Según voceros de la Secretaría Jurídica de Risaralda, ante la inconformidad que surgió con las diversas tesis expuestas por el Consejo de Estado, decidieron acudir al ‘Mecanismo de Revisión Eventual’ ante esa instancia buscando que revocaran las dos sentencias del Juzgado Tercero y del Tribunal para que el departamento no fuera obligado a devolver los cuantiosos recursos que habían sido invertidos en programas de tipo social.

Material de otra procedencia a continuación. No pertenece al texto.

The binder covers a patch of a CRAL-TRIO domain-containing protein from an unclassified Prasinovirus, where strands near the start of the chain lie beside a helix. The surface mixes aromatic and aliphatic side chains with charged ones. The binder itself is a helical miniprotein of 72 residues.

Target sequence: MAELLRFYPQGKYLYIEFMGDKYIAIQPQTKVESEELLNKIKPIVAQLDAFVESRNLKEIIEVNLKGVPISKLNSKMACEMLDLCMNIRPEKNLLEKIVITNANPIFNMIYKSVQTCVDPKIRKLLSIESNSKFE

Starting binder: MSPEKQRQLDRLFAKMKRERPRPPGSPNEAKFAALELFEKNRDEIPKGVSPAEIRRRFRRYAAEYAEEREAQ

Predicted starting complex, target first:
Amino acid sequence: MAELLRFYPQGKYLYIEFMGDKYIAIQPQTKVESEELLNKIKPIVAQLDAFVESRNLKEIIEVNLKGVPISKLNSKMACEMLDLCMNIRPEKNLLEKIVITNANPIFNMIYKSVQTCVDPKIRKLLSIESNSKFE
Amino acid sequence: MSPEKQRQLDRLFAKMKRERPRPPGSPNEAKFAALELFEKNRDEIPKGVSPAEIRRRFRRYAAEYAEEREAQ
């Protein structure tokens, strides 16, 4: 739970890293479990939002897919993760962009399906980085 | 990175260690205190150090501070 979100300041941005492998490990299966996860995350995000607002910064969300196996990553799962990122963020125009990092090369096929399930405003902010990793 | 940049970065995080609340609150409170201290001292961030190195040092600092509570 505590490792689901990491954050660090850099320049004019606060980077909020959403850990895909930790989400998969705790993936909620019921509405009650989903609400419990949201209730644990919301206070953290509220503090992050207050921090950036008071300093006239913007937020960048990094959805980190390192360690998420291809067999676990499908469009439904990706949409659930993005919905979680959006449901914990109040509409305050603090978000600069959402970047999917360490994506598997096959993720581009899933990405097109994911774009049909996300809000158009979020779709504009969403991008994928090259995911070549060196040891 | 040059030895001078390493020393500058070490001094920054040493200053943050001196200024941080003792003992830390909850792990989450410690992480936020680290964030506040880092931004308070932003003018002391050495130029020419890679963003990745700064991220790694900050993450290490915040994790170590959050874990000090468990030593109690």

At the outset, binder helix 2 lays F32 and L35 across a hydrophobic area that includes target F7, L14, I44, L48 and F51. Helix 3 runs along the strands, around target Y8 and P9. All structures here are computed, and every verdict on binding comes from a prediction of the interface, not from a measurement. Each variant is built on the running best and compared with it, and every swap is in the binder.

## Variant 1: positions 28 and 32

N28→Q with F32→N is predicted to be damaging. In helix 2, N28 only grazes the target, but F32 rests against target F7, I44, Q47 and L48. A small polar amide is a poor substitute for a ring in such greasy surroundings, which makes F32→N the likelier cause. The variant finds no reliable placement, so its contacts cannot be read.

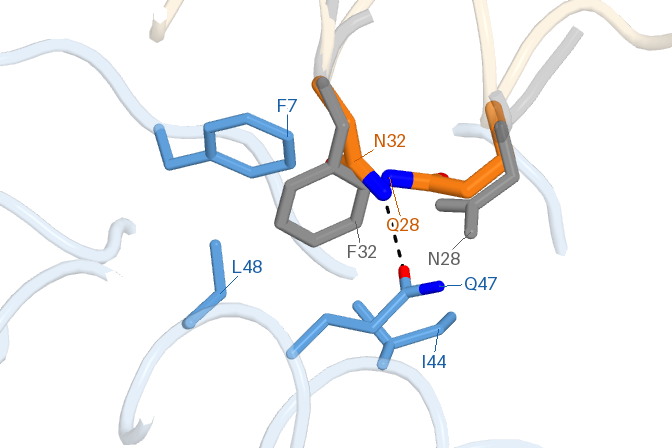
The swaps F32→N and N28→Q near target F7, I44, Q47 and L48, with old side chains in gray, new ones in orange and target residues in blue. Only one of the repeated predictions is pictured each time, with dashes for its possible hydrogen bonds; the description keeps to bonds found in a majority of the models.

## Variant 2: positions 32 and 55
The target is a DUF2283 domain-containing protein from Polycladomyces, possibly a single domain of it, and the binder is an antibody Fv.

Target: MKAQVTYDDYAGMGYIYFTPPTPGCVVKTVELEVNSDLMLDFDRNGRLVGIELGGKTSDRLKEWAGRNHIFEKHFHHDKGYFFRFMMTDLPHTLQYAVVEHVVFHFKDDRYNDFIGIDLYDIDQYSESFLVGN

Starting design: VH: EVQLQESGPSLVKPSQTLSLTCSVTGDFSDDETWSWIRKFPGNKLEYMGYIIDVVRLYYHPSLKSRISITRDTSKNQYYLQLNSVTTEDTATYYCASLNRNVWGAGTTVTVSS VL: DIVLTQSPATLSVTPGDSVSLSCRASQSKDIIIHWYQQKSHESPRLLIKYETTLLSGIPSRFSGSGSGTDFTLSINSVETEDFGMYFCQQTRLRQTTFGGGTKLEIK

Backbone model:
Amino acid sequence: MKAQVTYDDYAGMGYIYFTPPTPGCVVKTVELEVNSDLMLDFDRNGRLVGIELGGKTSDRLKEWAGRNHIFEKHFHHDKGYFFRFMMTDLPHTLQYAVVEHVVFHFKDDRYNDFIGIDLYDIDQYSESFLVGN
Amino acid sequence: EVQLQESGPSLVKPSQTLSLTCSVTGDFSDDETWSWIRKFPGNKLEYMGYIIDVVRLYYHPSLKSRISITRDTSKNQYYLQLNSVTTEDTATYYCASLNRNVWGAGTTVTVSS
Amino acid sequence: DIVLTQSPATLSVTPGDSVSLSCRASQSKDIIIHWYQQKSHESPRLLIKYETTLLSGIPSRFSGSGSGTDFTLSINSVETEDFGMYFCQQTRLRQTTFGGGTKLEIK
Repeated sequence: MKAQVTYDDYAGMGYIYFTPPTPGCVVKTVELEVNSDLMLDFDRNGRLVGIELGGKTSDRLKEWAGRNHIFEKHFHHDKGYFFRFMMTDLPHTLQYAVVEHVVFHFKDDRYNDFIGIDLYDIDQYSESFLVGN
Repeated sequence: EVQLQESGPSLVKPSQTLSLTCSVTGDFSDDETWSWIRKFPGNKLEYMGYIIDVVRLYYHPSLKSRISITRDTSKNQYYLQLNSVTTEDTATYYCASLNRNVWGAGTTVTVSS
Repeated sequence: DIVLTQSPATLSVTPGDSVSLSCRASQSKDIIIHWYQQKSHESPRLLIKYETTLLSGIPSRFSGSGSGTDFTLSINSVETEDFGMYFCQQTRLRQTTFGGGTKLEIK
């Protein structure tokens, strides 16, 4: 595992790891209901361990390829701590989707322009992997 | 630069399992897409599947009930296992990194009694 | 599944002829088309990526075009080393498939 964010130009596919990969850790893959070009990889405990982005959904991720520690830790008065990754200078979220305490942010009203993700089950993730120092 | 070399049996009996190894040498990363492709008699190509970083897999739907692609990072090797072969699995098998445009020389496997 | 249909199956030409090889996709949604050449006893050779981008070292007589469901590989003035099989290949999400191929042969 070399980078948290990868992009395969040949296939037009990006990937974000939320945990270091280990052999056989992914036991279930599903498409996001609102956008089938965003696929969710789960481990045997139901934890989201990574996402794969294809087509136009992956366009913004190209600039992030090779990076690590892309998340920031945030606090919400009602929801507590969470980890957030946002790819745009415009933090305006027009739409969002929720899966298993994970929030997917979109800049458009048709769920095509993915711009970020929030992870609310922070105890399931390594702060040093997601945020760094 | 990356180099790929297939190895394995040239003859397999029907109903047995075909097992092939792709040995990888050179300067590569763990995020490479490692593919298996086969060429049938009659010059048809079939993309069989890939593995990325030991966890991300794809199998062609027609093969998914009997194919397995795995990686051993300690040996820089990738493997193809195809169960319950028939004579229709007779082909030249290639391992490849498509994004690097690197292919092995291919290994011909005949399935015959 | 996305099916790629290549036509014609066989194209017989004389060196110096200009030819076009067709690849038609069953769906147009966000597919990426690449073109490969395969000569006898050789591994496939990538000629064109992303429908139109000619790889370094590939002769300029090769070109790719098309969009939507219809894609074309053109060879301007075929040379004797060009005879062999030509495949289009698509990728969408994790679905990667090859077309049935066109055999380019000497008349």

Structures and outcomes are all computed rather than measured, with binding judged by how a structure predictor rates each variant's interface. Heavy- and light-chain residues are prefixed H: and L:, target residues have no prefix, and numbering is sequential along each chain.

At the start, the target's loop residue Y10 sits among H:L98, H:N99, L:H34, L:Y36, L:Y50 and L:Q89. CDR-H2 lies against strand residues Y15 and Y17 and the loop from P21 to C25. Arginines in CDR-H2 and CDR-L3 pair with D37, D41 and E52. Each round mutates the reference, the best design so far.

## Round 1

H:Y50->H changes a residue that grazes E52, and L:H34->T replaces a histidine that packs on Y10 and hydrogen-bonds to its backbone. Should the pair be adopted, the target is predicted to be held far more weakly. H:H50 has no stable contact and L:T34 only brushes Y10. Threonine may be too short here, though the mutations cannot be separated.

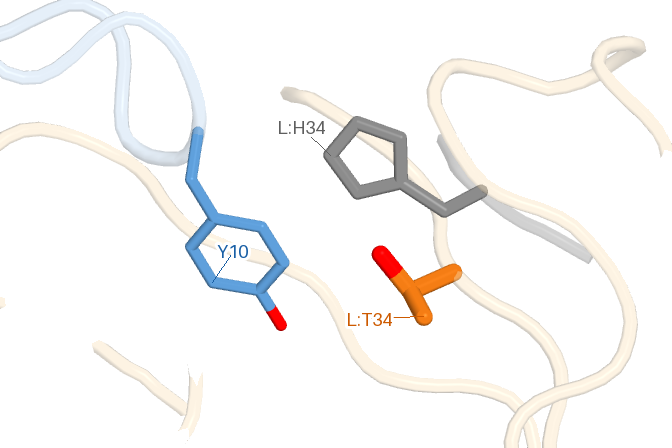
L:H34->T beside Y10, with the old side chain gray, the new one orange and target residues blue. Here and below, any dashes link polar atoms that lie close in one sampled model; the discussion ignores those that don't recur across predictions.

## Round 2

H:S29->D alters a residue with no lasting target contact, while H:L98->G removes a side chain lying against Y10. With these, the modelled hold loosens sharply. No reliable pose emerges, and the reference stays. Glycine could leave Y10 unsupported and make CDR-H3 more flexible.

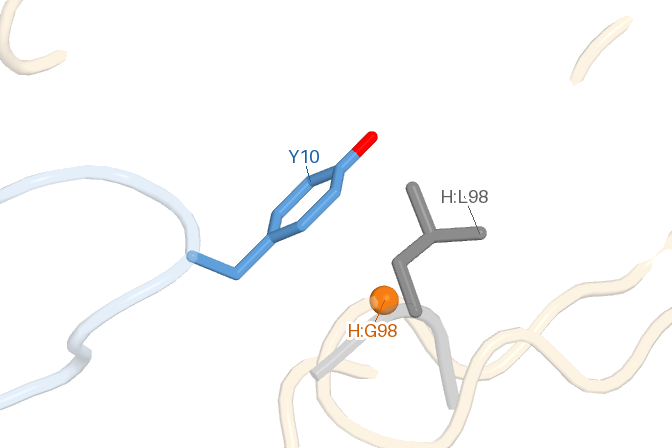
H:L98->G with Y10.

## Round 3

Esos dineros recaudados por la estampilla se destinaron a la construcción de colegios y escenarios deportivos.

DECISIÓN DEL CONSEJO

El Consejo de Estado falló a favor del departamento ya que al unificar las tesis de fallos anteriores aceptó jurídicamente que los pagos se hicieron durante la vigencia de la ordenanza.
Siendo así no se incurrió en efectos retroactivos y al exigir el pago habría resultados desfavorables futuros en la inversión del ente administrativo para el desarrollo de proyectos sociales.

 

El monto que debían devolverle a contratistas quedó disponible para proyectos de inversión social como educación, escenarios deportivos y saneamiento básico.